• **Exercise instructions**: Report each line from the listing that the string "none" appears in.
= = = =
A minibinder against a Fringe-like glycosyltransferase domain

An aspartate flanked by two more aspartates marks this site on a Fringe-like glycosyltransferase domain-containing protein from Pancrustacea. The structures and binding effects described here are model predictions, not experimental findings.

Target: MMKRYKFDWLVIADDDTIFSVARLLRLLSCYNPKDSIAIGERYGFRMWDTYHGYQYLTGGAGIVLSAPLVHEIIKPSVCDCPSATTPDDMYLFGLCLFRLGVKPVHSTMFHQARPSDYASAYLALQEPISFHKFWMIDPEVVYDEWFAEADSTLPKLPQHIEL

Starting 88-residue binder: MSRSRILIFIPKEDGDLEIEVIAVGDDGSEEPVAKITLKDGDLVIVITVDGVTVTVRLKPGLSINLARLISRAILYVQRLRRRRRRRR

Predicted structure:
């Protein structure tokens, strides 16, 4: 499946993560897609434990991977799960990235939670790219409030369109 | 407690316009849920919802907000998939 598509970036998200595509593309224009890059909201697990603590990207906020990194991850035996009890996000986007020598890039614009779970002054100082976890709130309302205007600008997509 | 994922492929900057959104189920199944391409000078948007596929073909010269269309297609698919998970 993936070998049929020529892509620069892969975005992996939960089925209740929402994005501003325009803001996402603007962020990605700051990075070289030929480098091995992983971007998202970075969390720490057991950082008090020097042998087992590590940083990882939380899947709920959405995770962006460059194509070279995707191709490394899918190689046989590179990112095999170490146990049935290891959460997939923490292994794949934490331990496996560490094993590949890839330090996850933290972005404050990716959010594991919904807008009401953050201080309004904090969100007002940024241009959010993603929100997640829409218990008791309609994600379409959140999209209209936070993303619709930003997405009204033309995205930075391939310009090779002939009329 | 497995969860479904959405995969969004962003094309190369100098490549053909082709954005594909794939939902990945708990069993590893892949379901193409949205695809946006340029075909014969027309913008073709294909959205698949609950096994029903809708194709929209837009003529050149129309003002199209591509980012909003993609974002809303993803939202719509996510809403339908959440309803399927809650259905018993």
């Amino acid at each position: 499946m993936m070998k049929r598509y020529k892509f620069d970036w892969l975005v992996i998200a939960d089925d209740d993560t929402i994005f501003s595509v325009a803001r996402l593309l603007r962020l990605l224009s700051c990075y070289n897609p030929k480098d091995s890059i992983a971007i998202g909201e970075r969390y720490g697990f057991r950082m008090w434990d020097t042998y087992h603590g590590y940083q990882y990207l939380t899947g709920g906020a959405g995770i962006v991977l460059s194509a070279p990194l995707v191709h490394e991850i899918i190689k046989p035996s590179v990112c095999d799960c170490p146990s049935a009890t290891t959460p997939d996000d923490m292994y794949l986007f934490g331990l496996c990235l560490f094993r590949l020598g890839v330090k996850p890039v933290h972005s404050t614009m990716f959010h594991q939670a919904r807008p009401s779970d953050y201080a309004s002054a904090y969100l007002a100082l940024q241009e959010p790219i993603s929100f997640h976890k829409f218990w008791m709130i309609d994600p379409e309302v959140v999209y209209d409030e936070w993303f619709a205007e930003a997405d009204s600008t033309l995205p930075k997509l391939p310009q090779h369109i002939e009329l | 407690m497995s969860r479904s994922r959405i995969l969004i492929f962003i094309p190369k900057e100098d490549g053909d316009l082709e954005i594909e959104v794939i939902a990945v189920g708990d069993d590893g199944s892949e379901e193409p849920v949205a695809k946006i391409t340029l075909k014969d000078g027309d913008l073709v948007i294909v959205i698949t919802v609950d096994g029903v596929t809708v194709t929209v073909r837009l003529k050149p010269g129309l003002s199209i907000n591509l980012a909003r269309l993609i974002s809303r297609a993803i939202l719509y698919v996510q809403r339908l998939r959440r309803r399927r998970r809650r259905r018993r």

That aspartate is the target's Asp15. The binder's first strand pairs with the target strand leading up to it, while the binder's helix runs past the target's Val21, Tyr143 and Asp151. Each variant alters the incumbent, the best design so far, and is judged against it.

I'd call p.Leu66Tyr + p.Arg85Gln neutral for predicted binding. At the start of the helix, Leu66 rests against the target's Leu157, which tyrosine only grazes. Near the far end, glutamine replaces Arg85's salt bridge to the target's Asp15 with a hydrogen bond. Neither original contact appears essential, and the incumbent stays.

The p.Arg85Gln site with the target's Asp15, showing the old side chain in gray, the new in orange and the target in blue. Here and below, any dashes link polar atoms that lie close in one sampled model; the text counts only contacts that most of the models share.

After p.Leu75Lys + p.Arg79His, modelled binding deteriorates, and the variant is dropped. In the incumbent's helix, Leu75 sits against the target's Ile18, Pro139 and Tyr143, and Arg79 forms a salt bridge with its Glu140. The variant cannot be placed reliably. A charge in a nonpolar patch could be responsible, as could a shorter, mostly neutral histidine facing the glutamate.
= = = =
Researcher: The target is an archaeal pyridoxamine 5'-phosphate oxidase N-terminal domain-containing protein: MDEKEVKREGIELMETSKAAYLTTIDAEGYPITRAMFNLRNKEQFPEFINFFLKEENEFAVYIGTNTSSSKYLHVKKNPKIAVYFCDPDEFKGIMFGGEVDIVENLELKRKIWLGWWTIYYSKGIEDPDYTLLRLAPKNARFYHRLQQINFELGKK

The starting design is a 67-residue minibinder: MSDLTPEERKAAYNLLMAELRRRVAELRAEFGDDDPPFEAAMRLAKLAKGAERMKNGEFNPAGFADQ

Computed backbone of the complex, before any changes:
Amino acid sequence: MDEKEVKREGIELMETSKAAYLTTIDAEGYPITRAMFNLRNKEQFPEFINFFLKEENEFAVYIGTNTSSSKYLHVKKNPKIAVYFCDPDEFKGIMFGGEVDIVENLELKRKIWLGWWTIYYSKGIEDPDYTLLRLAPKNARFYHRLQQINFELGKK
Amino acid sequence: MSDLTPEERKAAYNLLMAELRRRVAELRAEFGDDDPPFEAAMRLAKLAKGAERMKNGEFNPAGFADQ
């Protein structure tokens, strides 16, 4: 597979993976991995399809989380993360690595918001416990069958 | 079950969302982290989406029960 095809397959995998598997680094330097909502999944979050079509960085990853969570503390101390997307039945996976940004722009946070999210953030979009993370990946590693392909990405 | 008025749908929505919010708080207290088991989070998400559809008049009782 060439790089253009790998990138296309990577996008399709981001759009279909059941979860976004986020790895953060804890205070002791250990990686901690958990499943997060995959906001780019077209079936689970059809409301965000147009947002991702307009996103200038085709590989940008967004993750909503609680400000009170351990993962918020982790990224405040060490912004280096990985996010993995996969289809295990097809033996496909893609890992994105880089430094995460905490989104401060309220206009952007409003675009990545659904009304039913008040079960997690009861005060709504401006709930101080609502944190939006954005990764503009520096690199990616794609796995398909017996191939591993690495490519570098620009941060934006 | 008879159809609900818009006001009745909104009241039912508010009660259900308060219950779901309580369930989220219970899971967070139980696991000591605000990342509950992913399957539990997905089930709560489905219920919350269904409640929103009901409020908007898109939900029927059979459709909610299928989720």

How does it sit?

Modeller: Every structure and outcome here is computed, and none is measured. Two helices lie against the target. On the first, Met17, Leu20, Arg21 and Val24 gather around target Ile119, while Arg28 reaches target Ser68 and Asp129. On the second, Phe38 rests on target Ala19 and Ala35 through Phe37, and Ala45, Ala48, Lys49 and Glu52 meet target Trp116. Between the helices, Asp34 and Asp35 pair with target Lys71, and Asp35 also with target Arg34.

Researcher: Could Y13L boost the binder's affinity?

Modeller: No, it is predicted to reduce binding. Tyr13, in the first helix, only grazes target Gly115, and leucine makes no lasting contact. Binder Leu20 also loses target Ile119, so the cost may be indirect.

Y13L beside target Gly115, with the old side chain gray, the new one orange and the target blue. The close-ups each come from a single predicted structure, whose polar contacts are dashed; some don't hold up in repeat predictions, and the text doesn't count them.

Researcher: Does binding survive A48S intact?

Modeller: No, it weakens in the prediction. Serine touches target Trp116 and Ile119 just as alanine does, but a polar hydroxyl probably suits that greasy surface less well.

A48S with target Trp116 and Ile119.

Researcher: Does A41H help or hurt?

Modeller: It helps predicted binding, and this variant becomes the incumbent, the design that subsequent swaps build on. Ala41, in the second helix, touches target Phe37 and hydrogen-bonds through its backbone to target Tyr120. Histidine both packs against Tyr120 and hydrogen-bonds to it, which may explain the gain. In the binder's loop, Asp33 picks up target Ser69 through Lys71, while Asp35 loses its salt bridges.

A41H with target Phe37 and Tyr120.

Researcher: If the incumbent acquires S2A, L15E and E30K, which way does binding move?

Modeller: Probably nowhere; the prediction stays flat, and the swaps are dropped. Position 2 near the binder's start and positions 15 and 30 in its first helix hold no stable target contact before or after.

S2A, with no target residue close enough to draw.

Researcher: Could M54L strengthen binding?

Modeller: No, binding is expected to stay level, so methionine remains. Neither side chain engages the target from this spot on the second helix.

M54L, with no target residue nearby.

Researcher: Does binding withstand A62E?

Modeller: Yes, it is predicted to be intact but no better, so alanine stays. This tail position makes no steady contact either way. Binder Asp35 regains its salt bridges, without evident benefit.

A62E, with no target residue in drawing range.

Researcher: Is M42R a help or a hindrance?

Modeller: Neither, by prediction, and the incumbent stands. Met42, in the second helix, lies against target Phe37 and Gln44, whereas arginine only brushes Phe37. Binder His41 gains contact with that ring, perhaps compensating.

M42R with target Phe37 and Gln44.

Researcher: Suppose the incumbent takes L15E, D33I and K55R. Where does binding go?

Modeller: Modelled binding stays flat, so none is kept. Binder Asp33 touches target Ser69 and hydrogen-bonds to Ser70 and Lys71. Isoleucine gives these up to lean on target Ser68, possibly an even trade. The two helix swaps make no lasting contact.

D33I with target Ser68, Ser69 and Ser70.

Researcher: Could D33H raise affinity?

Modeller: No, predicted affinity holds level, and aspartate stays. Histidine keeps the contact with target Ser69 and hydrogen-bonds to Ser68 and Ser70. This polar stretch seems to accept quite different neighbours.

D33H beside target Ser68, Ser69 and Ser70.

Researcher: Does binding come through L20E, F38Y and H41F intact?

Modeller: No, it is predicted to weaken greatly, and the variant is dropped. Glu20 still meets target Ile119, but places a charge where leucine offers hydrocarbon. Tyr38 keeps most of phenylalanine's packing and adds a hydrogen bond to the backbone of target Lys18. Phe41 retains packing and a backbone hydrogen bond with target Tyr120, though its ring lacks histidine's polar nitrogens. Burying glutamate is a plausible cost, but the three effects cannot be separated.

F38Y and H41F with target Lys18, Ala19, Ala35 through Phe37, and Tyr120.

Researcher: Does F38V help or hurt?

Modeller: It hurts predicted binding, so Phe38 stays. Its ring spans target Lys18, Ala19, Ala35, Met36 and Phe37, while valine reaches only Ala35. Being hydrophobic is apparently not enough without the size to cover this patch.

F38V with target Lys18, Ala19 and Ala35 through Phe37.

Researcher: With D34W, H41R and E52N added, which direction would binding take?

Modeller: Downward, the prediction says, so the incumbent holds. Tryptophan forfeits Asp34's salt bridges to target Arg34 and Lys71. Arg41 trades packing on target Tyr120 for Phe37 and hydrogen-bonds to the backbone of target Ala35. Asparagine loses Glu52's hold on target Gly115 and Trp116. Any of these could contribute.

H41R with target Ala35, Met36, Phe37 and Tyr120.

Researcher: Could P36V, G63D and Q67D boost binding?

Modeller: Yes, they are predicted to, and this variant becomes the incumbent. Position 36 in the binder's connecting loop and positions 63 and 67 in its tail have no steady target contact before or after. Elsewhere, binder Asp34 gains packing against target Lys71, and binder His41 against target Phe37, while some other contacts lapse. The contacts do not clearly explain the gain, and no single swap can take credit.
= = = =
• **Expected output**:
Modeller: Every structure and outcome here is computed, and none is measured. Two helices lie against the target. On the first, Met17, Leu20, Arg21 and Val24 gather around target Ile119, while Arg28 reaches target Ser68 and Asp129. On the second, Phe38 rests on target Ala19 and Ala35 through Phe37, and Ala45, Ala48, Lys49 and Glu52 meet target Trp116. Between the helices, Asp34 and Asp35 pair with target Lys71, and Asp35 also with target Arg34.
Modeller: Modelled binding stays flat, so none is kept. Binder Asp33 touches target Ser69 and hydrogen-bonds to Ser70 and Lys71. Isoleucine gives these up to lean on target Ser68, possibly an even trade. The two helix swaps make no lasting contact.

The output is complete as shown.